Data shown:
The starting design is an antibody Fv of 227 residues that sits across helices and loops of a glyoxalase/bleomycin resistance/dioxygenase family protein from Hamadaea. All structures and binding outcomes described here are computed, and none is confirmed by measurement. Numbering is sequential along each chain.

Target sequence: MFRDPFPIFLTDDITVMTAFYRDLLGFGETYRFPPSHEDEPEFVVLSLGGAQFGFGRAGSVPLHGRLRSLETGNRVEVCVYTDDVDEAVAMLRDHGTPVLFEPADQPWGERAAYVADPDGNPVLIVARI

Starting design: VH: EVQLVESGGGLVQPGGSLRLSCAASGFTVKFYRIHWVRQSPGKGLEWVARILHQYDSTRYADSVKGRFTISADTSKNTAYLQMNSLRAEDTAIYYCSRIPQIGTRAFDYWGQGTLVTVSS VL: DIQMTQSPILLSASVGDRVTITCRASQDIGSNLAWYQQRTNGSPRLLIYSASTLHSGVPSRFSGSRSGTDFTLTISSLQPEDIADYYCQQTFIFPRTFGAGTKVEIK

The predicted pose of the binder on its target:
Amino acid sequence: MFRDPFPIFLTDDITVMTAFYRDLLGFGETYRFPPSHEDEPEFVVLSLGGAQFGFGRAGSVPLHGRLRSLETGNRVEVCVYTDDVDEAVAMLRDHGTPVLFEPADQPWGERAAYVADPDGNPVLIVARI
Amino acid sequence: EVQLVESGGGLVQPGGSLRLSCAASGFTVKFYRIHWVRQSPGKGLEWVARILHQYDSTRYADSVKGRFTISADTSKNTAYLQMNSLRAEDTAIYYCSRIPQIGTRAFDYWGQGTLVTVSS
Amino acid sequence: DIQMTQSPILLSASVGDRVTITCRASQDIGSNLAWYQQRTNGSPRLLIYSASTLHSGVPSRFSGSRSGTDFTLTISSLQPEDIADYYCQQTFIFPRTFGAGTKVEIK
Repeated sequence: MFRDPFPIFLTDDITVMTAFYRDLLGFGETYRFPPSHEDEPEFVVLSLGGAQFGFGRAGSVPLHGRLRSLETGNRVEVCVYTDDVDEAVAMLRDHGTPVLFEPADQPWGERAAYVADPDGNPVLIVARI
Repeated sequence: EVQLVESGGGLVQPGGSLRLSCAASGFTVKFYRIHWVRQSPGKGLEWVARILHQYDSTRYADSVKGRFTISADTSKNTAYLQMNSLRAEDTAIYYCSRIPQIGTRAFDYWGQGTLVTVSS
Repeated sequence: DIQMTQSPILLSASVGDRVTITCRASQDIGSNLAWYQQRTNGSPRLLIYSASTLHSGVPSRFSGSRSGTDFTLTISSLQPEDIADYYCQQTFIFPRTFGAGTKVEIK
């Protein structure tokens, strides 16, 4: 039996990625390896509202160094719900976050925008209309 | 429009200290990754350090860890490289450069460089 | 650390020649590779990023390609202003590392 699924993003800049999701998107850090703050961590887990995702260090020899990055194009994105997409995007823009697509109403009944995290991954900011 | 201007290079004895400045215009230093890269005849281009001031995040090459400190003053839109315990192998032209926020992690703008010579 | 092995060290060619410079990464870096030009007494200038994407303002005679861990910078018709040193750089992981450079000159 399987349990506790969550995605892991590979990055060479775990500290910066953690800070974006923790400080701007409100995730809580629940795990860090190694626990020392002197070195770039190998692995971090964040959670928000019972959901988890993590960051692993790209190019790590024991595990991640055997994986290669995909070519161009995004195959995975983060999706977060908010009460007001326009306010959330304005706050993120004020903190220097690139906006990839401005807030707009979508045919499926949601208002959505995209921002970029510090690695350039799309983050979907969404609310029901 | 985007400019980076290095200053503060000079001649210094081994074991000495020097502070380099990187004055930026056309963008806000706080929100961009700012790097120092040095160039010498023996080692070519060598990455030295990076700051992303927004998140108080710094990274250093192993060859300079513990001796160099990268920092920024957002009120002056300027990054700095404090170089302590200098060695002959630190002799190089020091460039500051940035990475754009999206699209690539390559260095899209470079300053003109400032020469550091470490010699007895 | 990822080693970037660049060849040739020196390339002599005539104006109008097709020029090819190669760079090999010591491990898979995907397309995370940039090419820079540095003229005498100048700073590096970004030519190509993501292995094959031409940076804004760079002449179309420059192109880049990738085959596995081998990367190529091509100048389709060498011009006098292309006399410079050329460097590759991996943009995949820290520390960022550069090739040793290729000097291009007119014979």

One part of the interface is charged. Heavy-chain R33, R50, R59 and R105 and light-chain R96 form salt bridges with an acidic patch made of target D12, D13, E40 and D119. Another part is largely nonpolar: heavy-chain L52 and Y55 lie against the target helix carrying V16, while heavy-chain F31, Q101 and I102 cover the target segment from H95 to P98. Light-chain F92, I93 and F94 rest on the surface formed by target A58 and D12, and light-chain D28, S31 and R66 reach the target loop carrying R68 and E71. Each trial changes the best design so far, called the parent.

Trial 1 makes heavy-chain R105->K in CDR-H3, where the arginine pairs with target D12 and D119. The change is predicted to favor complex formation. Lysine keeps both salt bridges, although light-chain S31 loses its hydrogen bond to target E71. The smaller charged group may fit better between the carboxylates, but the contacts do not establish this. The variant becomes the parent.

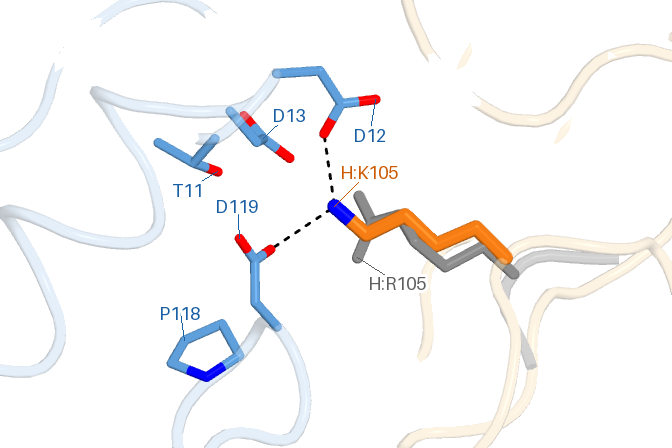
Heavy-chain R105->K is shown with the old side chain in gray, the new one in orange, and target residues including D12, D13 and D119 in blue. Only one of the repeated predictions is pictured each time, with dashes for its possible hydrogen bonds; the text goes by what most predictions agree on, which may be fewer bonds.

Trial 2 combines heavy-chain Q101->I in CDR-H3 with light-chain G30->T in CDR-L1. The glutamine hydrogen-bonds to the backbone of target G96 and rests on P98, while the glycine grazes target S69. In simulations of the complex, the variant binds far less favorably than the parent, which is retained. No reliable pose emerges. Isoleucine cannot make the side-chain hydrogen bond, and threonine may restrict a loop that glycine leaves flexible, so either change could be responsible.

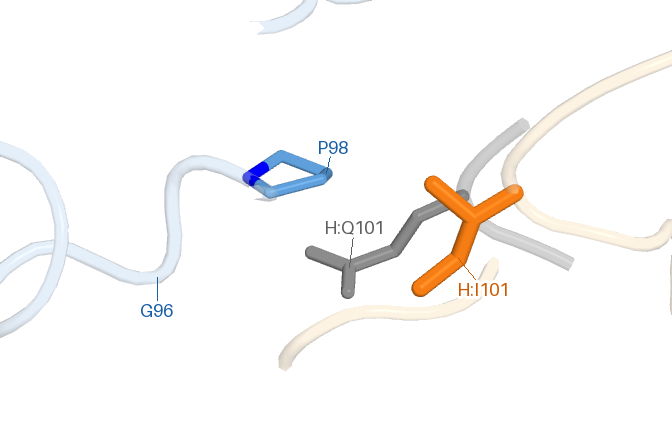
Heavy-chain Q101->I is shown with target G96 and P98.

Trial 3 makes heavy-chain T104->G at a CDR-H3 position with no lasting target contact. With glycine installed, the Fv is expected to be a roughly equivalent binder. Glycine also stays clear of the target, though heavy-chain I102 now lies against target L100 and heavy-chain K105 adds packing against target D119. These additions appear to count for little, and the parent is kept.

* * *

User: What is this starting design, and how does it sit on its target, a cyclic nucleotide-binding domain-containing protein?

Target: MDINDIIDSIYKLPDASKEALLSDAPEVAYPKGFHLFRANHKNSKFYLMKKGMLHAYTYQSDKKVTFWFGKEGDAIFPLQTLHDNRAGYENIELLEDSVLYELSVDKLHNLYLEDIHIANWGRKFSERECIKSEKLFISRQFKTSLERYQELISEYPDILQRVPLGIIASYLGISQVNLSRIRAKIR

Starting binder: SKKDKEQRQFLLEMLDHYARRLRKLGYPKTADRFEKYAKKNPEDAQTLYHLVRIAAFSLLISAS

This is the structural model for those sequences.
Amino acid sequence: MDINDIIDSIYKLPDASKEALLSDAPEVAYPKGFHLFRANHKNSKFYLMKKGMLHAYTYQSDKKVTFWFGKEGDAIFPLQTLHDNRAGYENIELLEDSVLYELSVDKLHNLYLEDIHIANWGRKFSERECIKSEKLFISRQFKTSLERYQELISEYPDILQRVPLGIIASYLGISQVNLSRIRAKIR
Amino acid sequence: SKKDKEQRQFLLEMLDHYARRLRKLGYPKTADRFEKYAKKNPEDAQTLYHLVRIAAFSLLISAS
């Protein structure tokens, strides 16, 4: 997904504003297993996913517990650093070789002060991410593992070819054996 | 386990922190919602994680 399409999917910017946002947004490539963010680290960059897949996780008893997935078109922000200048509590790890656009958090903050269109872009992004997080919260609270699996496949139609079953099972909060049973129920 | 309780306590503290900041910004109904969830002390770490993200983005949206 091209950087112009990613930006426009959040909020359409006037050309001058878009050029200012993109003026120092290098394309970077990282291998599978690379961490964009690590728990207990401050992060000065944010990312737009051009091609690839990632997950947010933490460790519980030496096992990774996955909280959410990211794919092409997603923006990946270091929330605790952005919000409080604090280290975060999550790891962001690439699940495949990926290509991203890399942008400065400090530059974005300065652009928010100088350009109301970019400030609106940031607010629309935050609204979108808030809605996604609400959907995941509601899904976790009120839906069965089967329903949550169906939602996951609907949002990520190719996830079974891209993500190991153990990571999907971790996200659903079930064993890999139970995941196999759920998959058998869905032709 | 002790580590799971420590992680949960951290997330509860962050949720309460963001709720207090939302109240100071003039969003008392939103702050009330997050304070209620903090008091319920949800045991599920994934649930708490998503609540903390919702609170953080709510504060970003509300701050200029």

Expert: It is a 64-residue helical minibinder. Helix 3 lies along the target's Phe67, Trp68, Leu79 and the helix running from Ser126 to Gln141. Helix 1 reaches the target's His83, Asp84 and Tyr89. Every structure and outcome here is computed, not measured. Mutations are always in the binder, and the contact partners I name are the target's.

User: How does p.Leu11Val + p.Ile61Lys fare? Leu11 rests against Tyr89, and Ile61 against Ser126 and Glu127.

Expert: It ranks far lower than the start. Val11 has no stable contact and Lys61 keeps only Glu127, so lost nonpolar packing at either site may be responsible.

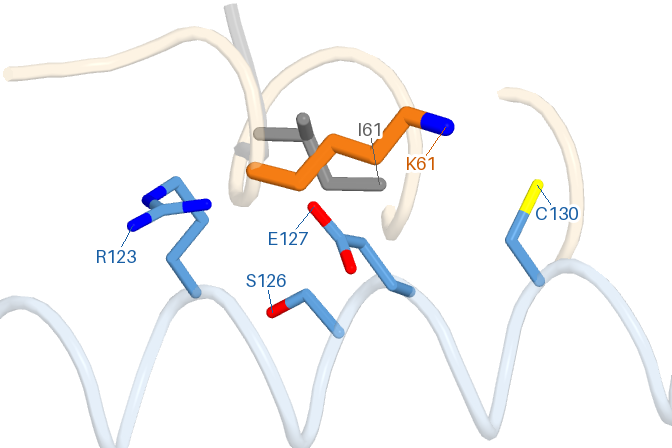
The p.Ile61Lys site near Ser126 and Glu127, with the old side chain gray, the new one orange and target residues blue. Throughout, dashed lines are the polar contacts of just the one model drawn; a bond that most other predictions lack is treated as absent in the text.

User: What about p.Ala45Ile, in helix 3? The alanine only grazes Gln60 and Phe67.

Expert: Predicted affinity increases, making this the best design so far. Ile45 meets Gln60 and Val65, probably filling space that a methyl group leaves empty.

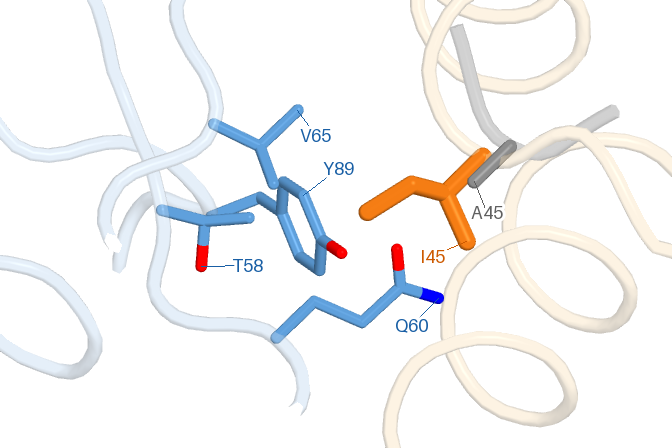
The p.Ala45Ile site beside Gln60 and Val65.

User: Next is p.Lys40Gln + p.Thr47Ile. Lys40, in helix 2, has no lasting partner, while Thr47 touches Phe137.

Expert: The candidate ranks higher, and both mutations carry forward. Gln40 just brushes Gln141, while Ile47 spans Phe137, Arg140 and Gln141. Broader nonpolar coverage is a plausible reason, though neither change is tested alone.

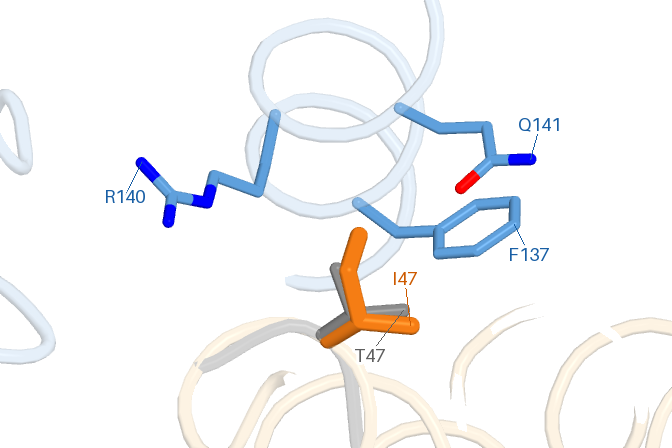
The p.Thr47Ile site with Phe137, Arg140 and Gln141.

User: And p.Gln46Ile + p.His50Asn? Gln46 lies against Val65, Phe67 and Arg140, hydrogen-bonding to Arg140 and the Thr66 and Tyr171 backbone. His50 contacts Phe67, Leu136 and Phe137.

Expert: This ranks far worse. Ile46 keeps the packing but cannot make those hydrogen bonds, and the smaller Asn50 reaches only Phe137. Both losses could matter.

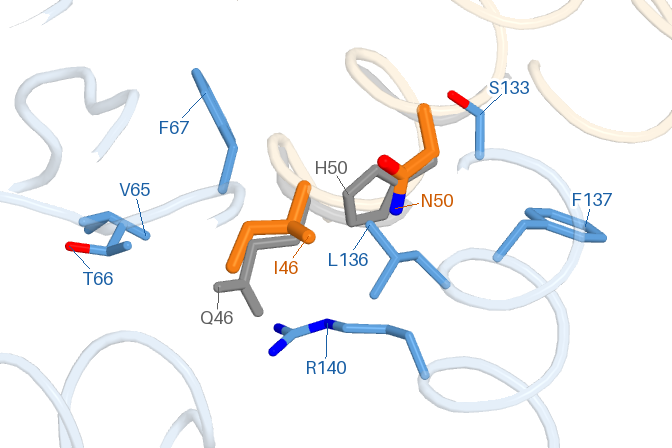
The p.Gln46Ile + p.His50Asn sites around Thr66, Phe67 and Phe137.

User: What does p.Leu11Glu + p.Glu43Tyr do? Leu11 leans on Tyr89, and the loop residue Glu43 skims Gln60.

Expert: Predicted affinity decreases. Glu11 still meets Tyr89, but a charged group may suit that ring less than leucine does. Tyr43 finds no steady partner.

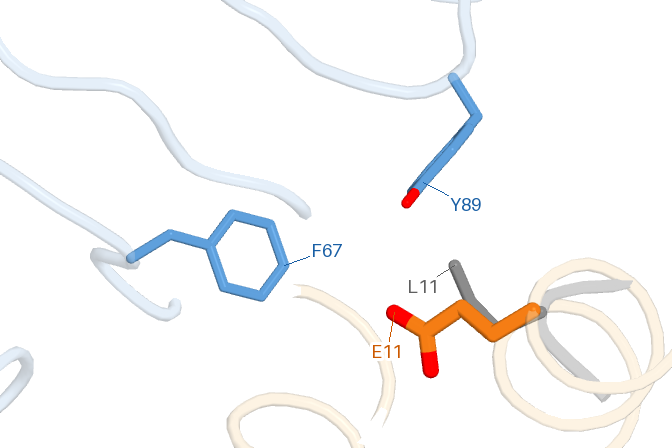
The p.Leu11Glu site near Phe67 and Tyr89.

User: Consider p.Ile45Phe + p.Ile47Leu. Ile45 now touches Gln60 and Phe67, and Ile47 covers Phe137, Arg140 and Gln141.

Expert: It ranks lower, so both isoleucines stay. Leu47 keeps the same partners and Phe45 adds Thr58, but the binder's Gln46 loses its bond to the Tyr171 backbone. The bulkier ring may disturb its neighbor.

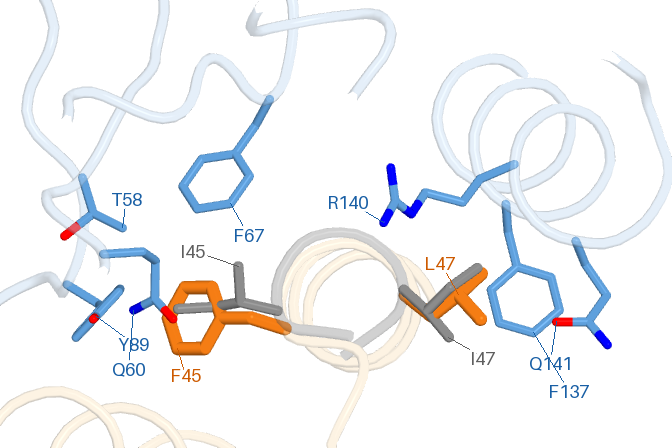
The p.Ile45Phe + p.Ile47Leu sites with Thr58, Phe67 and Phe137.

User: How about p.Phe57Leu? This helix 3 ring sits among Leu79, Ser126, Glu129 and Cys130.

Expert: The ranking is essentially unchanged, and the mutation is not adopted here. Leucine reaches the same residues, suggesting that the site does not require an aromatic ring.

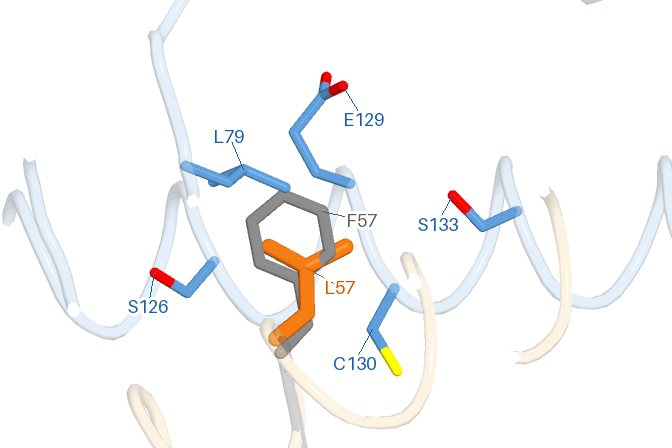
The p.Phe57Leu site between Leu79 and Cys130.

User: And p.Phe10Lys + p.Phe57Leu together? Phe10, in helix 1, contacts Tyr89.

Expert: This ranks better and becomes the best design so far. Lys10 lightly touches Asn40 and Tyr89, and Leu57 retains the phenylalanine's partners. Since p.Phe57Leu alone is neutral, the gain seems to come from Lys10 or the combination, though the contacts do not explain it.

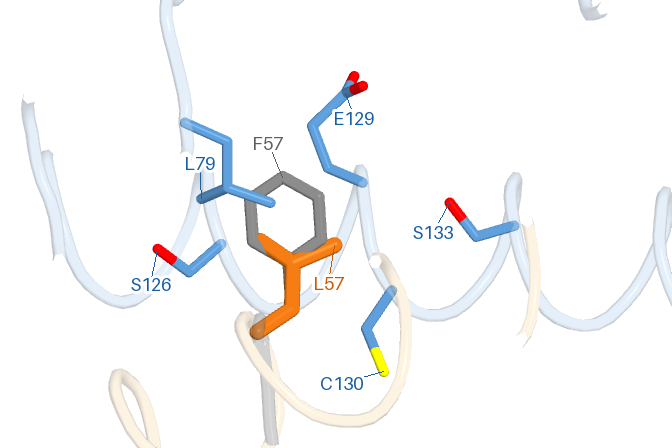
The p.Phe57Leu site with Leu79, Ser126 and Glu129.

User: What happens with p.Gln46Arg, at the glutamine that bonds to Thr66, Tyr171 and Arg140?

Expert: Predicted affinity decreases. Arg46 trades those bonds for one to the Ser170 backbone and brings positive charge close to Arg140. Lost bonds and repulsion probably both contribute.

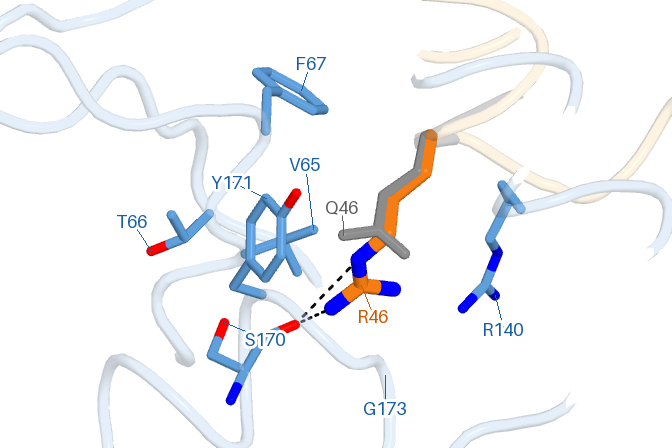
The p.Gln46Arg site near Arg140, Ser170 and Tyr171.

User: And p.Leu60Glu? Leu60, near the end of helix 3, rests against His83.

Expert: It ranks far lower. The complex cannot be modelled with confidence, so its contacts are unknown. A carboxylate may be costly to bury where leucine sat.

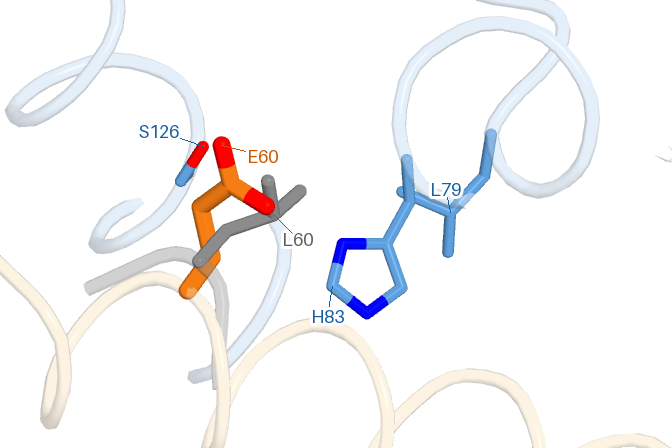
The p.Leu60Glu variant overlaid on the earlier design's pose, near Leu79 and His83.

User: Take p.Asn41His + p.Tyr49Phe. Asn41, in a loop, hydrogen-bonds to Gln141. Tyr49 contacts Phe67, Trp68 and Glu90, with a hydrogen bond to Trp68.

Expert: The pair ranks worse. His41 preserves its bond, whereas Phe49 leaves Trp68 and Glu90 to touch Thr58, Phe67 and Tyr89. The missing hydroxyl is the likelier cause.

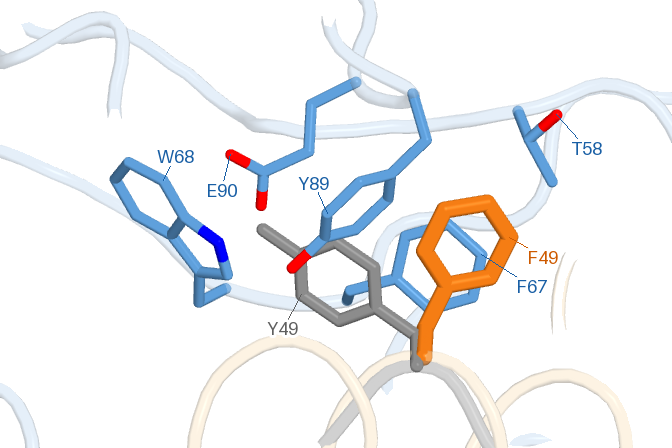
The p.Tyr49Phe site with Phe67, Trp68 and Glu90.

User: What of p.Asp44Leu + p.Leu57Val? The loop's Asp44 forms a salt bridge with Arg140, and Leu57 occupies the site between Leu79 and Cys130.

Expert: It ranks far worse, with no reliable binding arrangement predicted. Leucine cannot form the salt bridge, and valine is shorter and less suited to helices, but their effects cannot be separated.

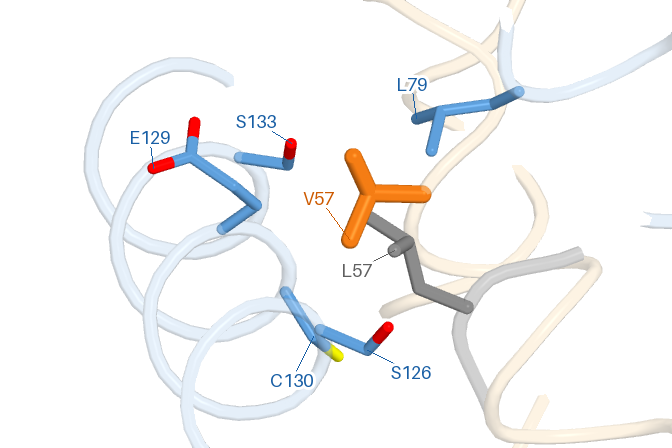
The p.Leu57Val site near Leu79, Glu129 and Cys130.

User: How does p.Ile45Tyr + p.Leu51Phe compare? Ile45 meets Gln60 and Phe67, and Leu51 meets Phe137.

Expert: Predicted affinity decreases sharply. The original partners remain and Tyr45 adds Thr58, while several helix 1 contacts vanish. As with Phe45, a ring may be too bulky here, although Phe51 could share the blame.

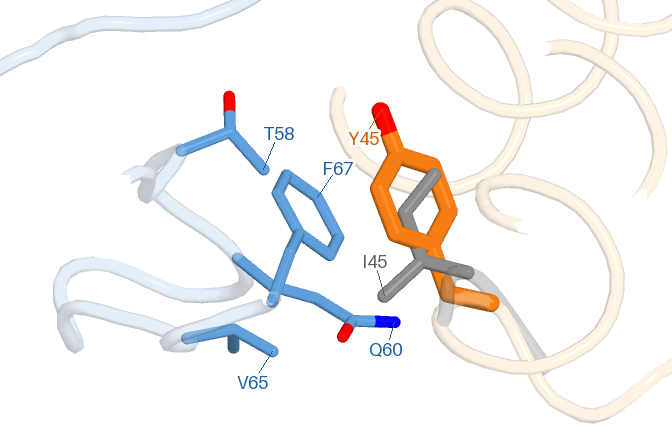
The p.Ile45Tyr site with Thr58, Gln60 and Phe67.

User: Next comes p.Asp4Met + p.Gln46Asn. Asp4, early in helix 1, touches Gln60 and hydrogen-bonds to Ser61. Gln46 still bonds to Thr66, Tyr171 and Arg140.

Task brief: Determine the number of lines in the entries that contain "same", then write that number alone.

Answer section: 2